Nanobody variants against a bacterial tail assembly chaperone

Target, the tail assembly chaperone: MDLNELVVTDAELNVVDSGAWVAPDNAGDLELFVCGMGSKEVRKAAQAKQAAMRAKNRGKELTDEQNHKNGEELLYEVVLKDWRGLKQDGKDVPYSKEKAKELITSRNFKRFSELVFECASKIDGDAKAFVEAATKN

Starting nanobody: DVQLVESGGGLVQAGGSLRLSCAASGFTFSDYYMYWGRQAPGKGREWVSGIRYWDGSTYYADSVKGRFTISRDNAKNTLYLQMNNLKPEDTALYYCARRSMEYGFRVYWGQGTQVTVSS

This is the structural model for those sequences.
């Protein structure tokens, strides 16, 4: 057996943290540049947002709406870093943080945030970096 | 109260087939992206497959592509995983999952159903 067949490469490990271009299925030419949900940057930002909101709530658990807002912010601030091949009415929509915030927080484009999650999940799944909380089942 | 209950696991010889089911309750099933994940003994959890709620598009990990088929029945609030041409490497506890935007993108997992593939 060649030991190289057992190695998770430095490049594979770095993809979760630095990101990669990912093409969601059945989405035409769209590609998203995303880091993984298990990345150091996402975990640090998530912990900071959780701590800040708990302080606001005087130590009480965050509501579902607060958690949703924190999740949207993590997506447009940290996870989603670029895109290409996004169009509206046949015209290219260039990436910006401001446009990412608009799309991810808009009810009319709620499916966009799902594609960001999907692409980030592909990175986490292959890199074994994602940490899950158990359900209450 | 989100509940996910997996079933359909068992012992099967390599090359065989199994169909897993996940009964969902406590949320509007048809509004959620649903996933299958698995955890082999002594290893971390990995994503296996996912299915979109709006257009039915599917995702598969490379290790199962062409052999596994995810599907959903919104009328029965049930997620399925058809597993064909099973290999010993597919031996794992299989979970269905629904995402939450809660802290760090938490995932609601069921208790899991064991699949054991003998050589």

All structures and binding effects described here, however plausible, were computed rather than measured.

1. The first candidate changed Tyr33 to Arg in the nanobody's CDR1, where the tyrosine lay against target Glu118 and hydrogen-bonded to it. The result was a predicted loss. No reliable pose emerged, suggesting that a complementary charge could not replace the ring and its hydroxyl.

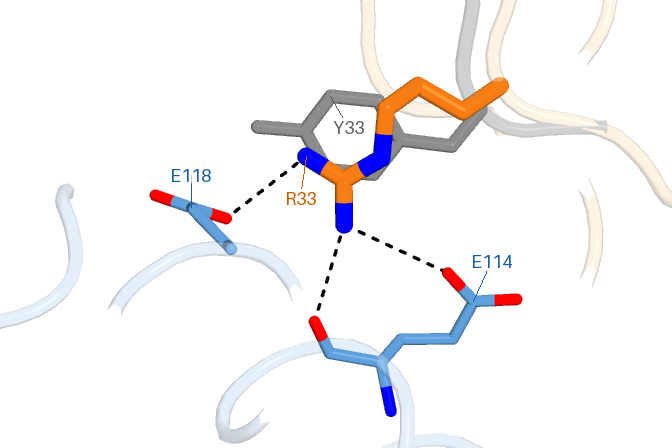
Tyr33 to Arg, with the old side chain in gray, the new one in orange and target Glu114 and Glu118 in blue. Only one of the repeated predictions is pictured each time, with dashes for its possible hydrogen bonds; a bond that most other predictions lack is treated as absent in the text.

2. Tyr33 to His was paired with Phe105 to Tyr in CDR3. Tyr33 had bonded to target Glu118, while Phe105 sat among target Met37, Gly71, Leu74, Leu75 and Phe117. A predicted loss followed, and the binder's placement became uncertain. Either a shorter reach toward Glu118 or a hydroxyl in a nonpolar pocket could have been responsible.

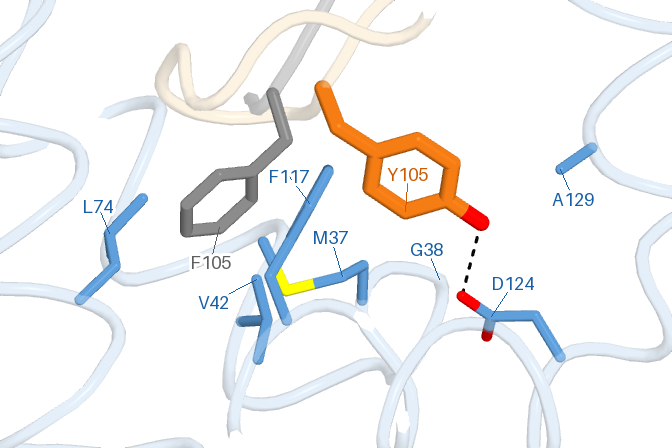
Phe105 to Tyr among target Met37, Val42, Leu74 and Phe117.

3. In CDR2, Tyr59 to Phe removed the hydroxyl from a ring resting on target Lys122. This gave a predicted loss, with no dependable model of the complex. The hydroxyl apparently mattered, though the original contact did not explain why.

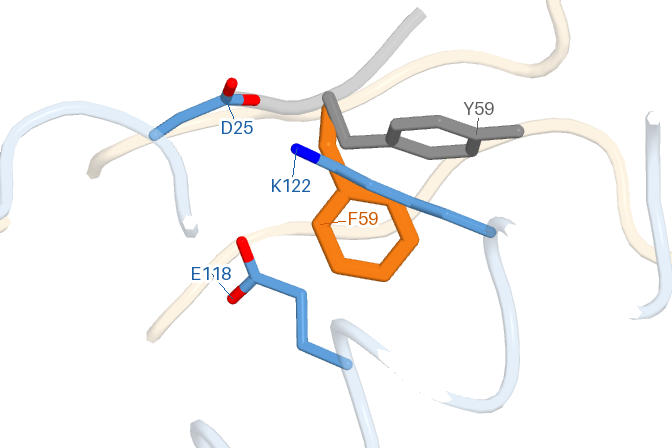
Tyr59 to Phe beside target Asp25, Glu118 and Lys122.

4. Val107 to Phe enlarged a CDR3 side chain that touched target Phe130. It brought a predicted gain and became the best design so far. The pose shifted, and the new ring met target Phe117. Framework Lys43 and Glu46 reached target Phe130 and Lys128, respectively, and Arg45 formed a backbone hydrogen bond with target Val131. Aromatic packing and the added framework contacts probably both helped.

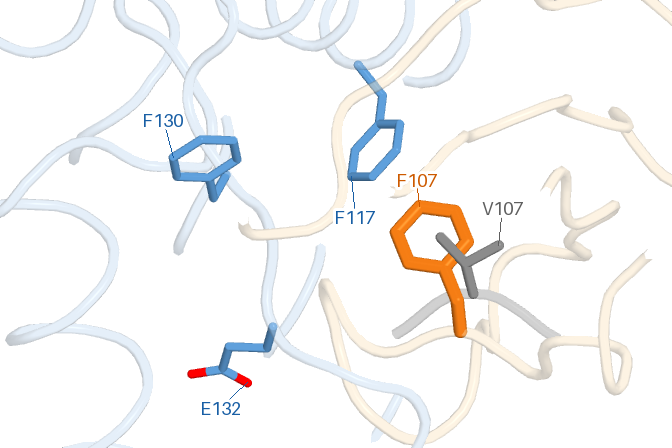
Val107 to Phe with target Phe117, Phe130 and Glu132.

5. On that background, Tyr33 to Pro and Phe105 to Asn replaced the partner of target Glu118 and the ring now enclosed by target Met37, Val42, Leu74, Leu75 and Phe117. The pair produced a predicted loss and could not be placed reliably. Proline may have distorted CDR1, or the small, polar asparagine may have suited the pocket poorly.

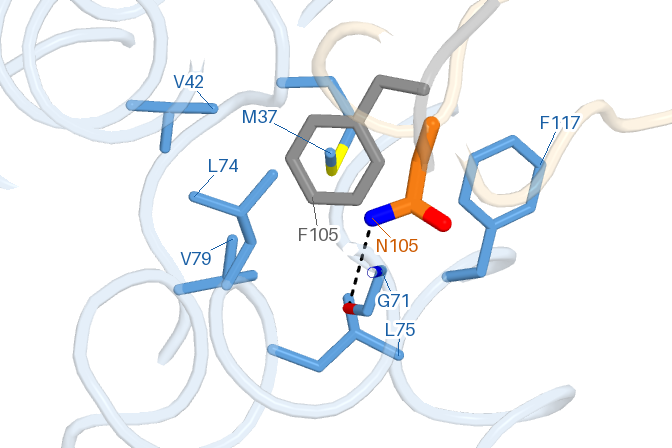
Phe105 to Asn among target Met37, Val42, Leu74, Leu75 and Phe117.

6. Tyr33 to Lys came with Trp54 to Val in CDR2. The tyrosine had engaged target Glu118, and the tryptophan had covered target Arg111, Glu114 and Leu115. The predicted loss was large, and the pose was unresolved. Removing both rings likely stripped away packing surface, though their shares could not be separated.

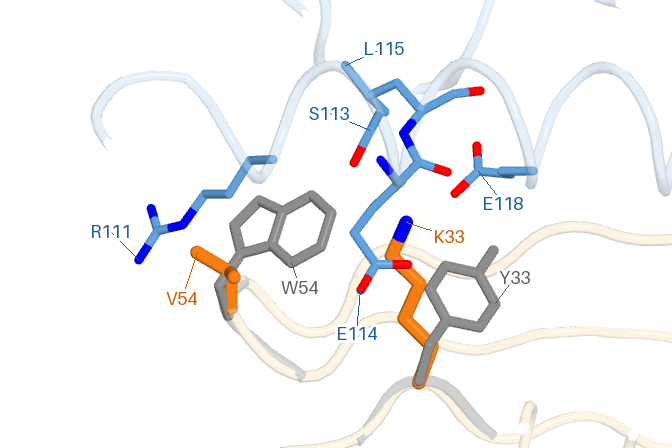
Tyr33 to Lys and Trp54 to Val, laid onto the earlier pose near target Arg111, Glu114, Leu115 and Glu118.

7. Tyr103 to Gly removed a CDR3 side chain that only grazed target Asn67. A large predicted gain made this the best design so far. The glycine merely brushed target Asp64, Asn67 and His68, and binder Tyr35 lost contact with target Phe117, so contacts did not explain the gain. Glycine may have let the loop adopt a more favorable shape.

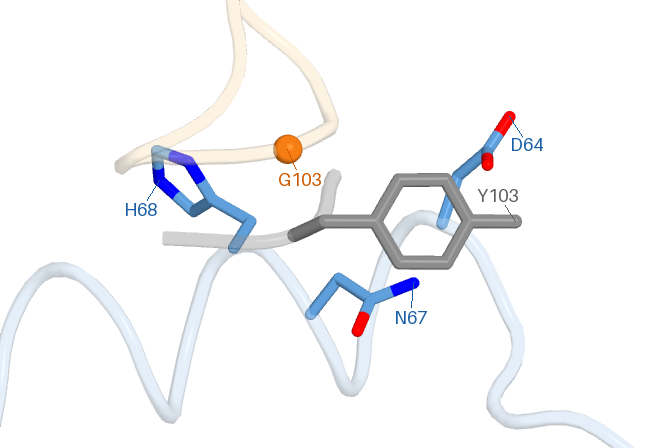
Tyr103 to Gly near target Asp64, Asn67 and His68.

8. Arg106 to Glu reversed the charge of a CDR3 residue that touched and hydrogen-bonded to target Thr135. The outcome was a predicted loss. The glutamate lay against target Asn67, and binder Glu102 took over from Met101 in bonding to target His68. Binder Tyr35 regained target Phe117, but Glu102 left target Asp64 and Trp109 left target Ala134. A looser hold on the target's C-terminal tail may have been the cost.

==

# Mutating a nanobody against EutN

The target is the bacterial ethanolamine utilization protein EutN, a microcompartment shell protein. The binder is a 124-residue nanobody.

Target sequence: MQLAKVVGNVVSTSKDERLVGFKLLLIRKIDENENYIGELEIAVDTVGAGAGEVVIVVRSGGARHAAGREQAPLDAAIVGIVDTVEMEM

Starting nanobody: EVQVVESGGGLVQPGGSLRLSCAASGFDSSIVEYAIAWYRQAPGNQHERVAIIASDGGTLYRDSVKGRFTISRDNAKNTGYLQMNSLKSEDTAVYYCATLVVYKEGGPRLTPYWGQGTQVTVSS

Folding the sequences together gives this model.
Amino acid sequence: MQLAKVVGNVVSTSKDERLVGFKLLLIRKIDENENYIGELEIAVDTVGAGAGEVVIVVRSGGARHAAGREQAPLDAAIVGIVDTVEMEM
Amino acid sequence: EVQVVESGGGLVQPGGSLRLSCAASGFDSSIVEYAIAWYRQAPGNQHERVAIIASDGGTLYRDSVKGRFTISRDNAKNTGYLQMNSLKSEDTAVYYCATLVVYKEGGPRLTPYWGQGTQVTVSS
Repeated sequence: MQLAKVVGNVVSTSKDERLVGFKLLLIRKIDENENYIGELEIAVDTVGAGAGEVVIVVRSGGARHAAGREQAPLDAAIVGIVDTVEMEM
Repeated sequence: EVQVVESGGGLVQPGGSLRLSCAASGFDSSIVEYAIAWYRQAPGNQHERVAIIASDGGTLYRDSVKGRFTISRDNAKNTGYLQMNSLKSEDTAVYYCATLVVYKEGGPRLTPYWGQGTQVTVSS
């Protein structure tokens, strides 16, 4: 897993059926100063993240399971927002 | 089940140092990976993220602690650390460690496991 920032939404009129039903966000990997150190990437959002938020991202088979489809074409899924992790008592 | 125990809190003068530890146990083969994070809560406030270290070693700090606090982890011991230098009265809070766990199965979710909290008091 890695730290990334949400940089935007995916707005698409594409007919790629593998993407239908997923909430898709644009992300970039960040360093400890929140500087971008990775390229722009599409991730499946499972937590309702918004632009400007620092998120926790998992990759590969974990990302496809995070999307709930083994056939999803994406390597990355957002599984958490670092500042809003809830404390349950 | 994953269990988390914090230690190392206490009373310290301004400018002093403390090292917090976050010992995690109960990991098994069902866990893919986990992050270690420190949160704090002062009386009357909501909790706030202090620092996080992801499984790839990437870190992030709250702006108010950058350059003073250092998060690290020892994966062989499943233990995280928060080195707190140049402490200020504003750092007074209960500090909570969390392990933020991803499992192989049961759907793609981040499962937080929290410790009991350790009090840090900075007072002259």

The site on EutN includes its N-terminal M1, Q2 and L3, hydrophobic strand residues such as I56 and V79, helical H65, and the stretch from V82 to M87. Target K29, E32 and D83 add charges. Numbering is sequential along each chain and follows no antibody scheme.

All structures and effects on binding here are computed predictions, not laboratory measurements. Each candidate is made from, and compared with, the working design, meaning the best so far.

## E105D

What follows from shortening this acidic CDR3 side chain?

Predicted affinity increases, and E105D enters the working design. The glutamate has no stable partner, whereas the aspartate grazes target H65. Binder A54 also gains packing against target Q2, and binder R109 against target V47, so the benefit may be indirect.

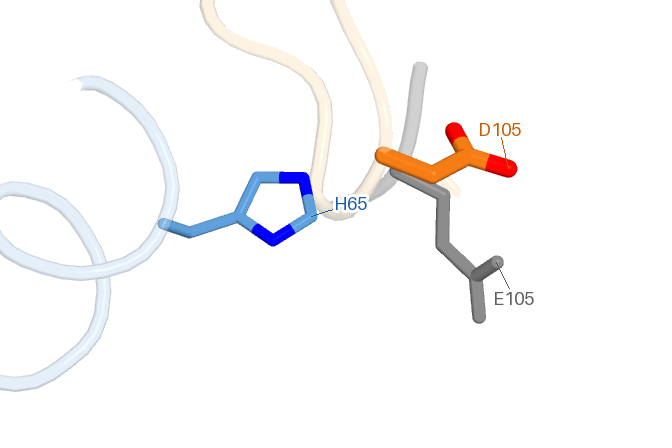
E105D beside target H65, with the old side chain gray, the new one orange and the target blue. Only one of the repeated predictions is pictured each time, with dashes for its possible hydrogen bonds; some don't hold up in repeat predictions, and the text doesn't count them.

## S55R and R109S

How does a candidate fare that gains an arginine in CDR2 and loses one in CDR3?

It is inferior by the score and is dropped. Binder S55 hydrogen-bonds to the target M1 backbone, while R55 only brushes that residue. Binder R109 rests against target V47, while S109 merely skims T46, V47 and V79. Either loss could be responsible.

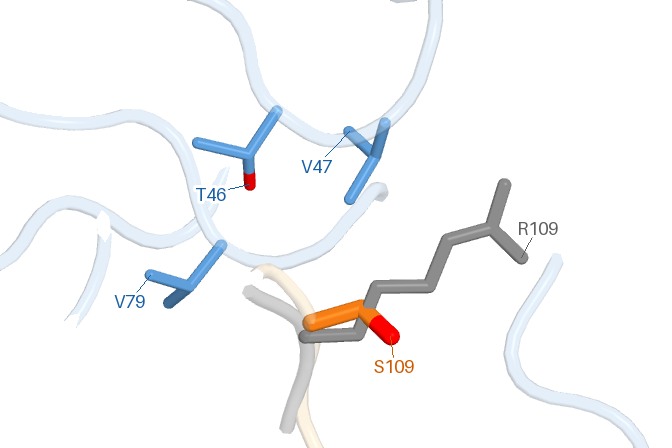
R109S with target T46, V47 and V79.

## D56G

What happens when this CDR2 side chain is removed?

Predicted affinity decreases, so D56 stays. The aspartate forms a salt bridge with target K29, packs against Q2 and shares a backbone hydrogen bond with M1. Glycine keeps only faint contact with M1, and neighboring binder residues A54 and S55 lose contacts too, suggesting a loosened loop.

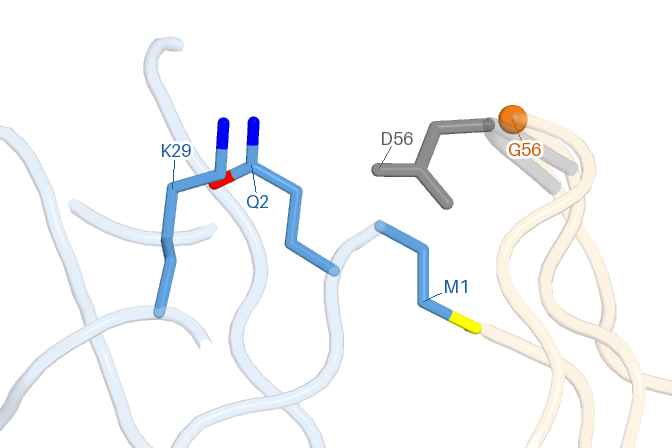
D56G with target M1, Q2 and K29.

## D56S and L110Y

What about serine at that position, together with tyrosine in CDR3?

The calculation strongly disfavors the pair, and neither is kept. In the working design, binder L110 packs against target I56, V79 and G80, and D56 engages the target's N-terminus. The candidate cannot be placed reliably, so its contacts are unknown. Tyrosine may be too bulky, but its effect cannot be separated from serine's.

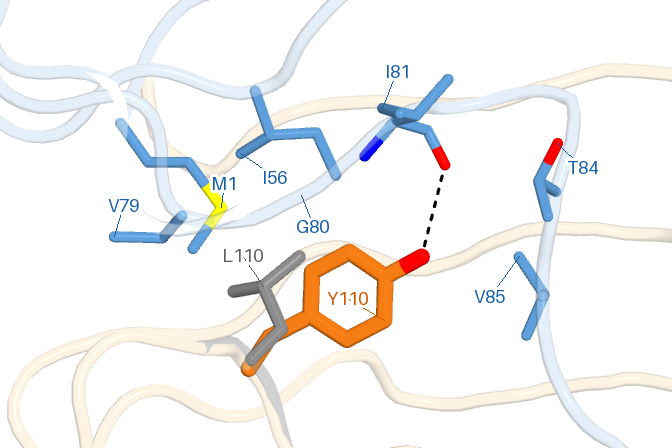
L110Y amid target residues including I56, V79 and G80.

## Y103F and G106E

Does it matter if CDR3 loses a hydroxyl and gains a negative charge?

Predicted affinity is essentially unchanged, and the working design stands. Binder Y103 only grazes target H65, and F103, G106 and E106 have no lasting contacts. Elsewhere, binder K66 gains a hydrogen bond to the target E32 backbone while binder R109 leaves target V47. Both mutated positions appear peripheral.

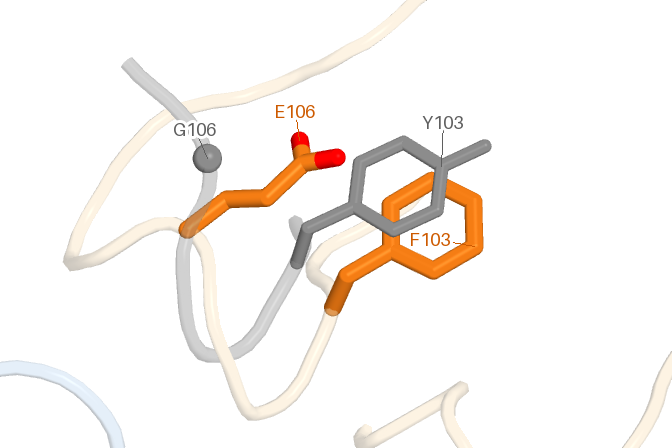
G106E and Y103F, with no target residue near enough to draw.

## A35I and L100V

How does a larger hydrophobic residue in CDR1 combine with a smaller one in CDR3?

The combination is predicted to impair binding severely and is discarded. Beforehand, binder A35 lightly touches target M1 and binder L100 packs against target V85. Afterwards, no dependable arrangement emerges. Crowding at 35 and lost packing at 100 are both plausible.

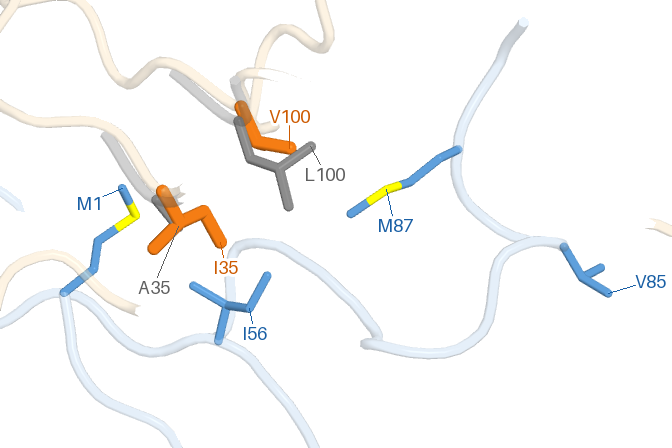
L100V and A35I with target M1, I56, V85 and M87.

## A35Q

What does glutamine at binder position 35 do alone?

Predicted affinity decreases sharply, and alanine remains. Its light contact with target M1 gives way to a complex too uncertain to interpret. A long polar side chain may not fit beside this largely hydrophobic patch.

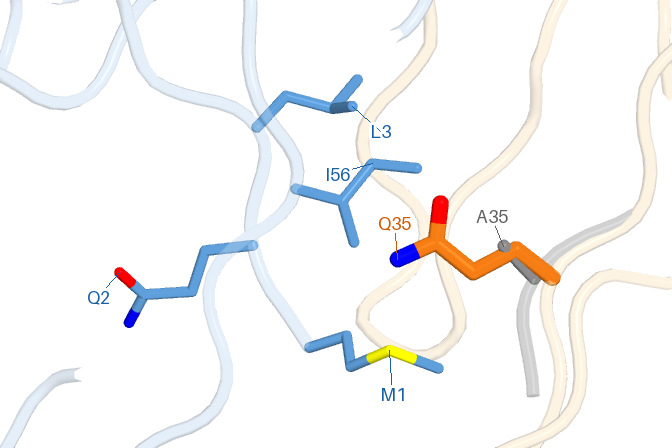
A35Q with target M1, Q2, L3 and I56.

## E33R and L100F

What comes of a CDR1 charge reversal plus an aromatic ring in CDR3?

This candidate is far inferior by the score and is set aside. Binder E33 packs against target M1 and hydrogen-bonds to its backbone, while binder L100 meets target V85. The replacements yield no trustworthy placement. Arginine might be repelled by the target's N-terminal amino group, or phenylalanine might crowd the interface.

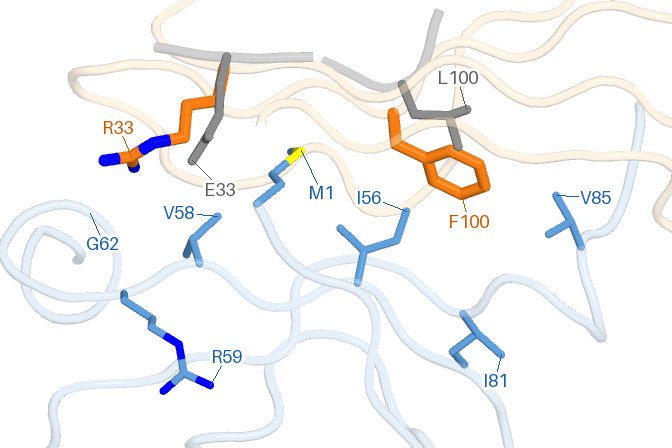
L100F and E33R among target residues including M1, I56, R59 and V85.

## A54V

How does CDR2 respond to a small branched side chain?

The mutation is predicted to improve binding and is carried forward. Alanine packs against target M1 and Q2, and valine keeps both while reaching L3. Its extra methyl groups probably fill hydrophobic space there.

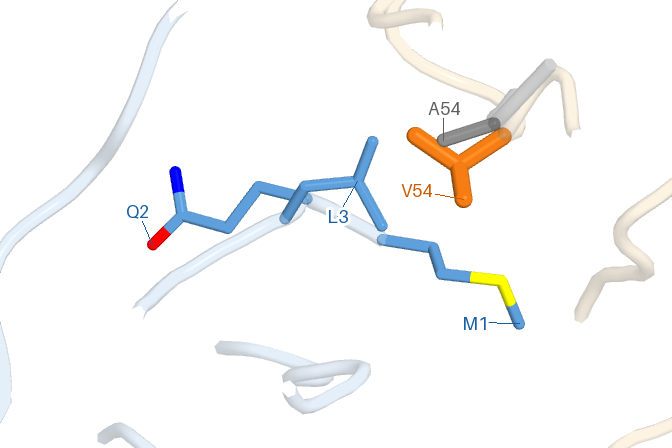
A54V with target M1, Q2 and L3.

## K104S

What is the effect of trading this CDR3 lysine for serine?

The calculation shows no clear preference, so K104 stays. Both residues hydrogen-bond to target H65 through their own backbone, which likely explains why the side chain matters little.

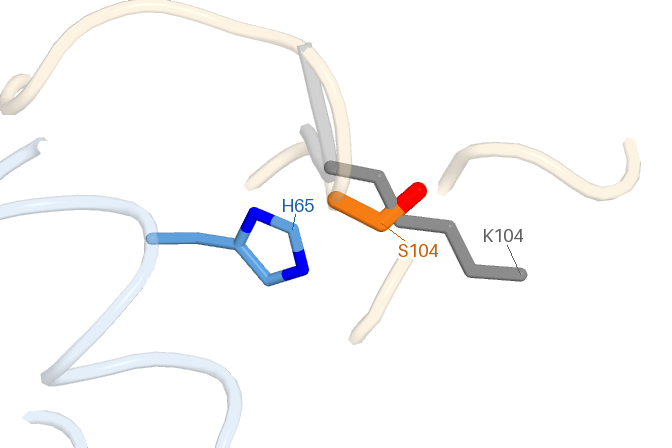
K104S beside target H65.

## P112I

What you have to do =>
Using the records above, write out exactly the lines between the one holding "Nanobody variants against" and the one holding "This is the", inclusive; leave everything else out.

Output for this task =>
Nanobody variants against a bacterial tail assembly chaperone

Target, the tail assembly chaperone: MDLNELVVTDAELNVVDSGAWVAPDNAGDLELFVCGMGSKEVRKAAQAKQAAMRAKNRGKELTDEQNHKNGEELLYEVVLKDWRGLKQDGKDVPYSKEKAKELITSRNFKRFSELVFECASKIDGDAKAFVEAATKN

Starting nanobody: DVQLVESGGGLVQAGGSLRLSCAASGFTFSDYYMYWGRQAPGKGREWVSGIRYWDGSTYYADSVKGRFTISRDNAKNTLYLQMNNLKPEDTALYYCARRSMEYGFRVYWGQGTQVTVSS

This is the structural model for those sequences.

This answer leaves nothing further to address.